I'm back in the office on Monday and will try out a number of tools to dump
out the cached creds table and see what happens.

 

On 16 Oct 2009, at 20:57, Michael Dickey wrote:





I don't know the exact mechanics, but I believe it drops the oldest one.

 

If you have access to domain machines and accounts, you could probably test
this. If you set the number down to 2 and grab yourself 3 logins, you could
start to verify which one is bumped off as you get to the third one.

 

Personally, setting this value to 5 is no better than the default value of
10. I personally prefer to use 1. This pretty much means the primary user
will be the only cached credential. If you have concerns about your admin
staff then being locked out, you could make a case for 2. But really, it's
those admin credentials you really don't want lingering all over. For any
non-mobile systems that you expect to always be on a domain-enabled network,
you could make a good case for 0.

On Fri, Oct 16, 2009 at 9:30 AM, k41zen <k41zen at live.co.uk> wrote:

So the business wants users to be able to log onto laptops using
cached domain credentials whilst they are offline.
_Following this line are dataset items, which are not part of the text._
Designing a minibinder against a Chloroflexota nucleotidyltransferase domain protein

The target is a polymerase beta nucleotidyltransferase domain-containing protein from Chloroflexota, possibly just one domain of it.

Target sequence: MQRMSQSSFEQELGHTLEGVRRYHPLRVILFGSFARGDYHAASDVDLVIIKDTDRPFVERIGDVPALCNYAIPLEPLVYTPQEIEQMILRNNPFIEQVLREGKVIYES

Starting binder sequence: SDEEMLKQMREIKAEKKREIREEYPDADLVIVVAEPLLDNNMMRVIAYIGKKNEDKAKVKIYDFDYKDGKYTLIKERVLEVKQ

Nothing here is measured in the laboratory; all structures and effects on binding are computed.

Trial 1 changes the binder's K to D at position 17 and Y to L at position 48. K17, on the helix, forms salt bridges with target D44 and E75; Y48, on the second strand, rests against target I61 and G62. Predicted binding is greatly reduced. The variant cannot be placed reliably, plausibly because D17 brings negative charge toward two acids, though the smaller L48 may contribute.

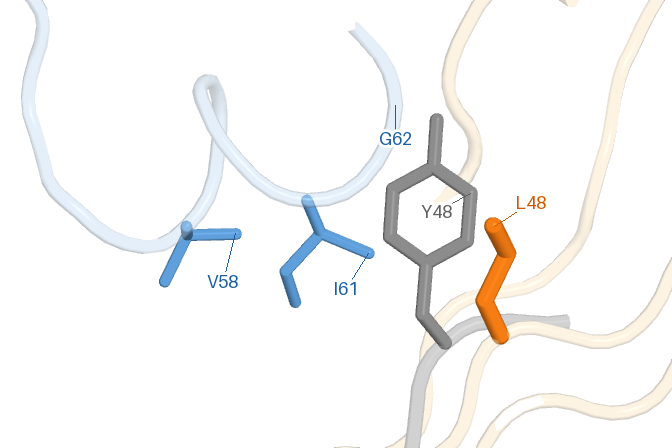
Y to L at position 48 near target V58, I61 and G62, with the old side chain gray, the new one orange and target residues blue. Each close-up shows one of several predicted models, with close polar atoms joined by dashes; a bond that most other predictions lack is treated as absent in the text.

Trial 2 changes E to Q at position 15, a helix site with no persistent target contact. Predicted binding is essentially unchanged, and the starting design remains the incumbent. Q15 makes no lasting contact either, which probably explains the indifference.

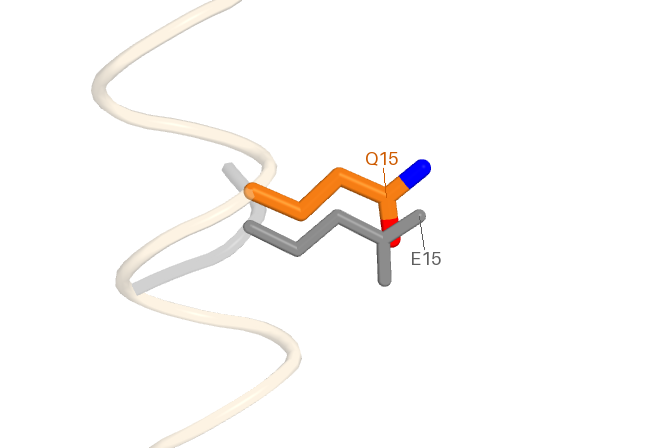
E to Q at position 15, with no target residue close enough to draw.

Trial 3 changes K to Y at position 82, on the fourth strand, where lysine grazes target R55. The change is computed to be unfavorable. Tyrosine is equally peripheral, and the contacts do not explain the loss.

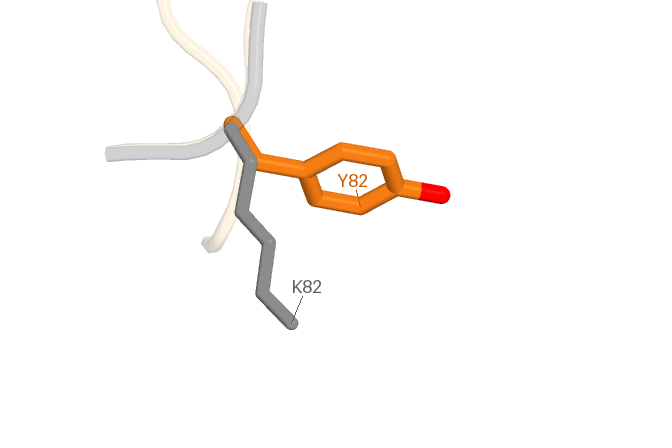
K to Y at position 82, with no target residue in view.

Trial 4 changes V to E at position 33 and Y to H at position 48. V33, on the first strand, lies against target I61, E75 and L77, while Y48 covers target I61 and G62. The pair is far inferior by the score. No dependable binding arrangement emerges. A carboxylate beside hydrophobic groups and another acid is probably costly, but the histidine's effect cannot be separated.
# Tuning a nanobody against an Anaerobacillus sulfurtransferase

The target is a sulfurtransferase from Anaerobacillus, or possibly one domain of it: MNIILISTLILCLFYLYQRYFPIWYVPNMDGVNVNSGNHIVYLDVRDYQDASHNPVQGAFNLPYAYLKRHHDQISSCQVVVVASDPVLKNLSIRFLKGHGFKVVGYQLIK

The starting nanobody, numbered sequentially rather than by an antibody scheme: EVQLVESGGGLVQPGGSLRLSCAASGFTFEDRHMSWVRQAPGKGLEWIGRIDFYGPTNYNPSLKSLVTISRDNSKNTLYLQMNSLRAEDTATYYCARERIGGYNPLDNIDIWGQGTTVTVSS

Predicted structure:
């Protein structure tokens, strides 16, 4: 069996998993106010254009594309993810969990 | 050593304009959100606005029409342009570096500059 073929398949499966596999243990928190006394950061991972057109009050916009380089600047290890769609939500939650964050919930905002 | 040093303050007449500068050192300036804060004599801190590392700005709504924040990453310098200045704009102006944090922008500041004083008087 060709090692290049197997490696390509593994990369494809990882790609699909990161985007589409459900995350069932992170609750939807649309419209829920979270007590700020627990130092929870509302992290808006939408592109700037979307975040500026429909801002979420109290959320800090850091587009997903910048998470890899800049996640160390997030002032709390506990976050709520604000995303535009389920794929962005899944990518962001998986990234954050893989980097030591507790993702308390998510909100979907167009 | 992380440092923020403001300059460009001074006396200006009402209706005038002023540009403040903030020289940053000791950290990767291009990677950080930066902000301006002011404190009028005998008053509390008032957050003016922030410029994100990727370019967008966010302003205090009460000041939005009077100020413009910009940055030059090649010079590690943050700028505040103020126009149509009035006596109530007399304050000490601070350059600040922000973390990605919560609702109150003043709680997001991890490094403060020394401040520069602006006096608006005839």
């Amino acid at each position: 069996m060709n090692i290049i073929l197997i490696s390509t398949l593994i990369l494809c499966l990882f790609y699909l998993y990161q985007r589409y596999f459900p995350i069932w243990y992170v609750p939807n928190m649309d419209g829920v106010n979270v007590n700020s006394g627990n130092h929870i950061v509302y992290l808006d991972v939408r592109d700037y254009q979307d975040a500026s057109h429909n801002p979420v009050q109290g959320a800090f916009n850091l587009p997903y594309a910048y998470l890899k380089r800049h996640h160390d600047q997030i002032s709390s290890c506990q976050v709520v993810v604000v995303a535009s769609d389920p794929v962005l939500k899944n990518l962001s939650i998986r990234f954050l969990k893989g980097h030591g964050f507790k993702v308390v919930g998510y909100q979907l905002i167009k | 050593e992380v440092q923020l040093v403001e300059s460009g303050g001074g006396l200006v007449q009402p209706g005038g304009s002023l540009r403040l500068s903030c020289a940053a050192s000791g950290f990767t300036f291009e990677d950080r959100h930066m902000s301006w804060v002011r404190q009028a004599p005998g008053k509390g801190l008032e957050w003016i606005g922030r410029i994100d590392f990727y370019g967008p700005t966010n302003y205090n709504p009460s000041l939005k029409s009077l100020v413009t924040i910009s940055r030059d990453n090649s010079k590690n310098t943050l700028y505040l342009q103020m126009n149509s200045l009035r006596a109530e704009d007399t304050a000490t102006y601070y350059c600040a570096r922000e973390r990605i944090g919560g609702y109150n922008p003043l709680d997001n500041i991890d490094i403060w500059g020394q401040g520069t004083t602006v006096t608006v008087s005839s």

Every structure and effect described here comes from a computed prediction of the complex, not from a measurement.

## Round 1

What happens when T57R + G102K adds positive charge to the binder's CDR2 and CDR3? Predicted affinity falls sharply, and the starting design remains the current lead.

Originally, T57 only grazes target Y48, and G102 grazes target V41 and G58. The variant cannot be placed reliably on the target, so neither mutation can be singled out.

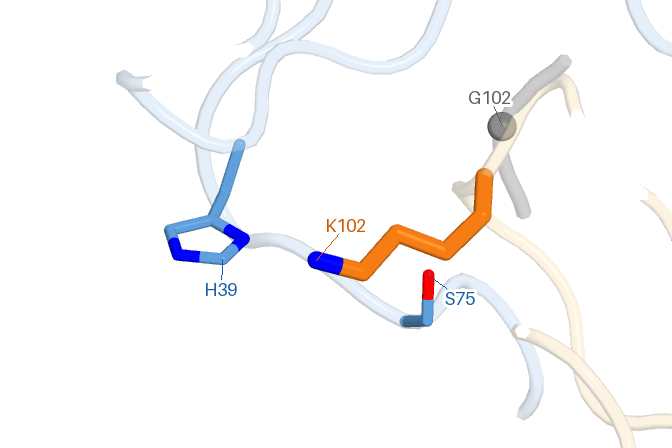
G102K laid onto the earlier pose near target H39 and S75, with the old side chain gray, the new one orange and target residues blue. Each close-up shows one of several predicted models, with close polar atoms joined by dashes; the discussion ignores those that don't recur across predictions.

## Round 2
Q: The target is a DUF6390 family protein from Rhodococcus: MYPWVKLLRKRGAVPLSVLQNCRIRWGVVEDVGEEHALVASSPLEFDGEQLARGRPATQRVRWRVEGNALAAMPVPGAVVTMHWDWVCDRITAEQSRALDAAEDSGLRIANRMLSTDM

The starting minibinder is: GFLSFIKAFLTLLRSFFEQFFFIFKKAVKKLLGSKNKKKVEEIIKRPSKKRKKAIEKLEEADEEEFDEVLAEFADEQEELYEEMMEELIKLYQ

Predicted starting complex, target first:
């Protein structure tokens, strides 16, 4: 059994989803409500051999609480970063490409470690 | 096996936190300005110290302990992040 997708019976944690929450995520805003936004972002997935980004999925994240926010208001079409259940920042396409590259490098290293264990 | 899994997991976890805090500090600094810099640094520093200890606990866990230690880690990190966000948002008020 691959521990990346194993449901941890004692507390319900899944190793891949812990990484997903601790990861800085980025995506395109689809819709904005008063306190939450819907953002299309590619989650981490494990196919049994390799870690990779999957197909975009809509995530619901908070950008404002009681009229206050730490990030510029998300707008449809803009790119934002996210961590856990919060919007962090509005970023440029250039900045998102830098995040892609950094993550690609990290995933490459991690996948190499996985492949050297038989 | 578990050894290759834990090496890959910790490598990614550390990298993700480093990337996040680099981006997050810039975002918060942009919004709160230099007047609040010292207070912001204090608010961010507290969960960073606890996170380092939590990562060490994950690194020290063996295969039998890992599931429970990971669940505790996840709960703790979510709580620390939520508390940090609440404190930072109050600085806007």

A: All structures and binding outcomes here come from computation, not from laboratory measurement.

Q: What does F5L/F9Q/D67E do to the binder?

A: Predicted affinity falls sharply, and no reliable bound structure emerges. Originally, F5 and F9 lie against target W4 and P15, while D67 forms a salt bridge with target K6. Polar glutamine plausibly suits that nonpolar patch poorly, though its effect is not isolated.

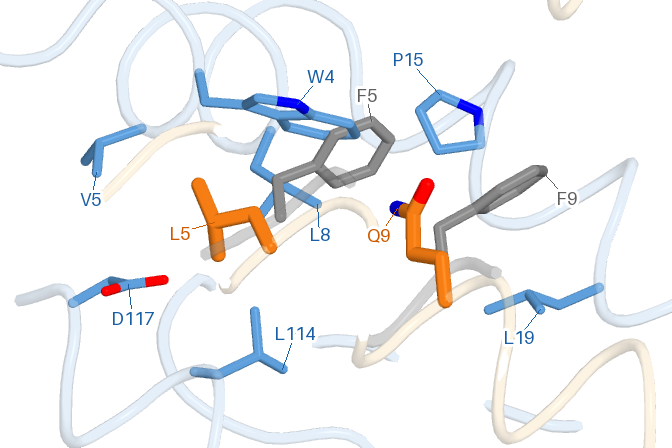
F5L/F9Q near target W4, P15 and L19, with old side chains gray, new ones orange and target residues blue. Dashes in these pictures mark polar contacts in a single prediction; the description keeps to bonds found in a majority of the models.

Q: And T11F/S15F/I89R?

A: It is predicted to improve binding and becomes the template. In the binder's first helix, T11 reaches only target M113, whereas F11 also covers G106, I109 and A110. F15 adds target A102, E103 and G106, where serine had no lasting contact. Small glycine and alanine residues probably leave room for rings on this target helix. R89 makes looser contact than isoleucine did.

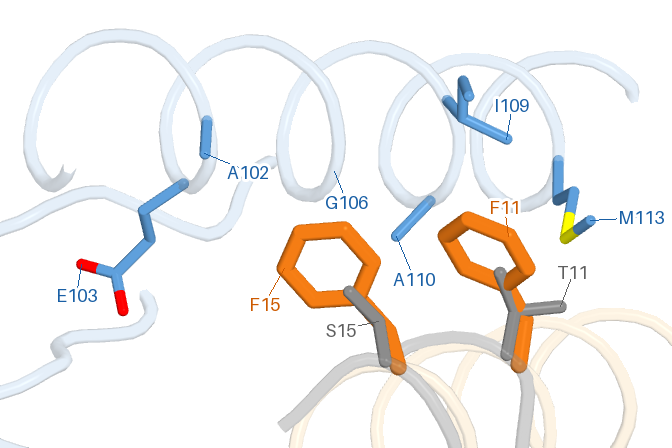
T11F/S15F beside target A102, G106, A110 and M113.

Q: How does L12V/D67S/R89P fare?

The supplier has limited the number of cached credentials/security
verifier's available to 5.

My question is how is the "security verifier's table" (for want of a
better description) managed? If it is full and as a 6th unique account
I logon connected to the domain, which entry gets overwritten? Does it
overwrite the oldest verifier that hasn't been logged on recently?
Does it overwrite the first one in the table?

I'm finding little info on the algorithm used (if any).

Grateful for any insight.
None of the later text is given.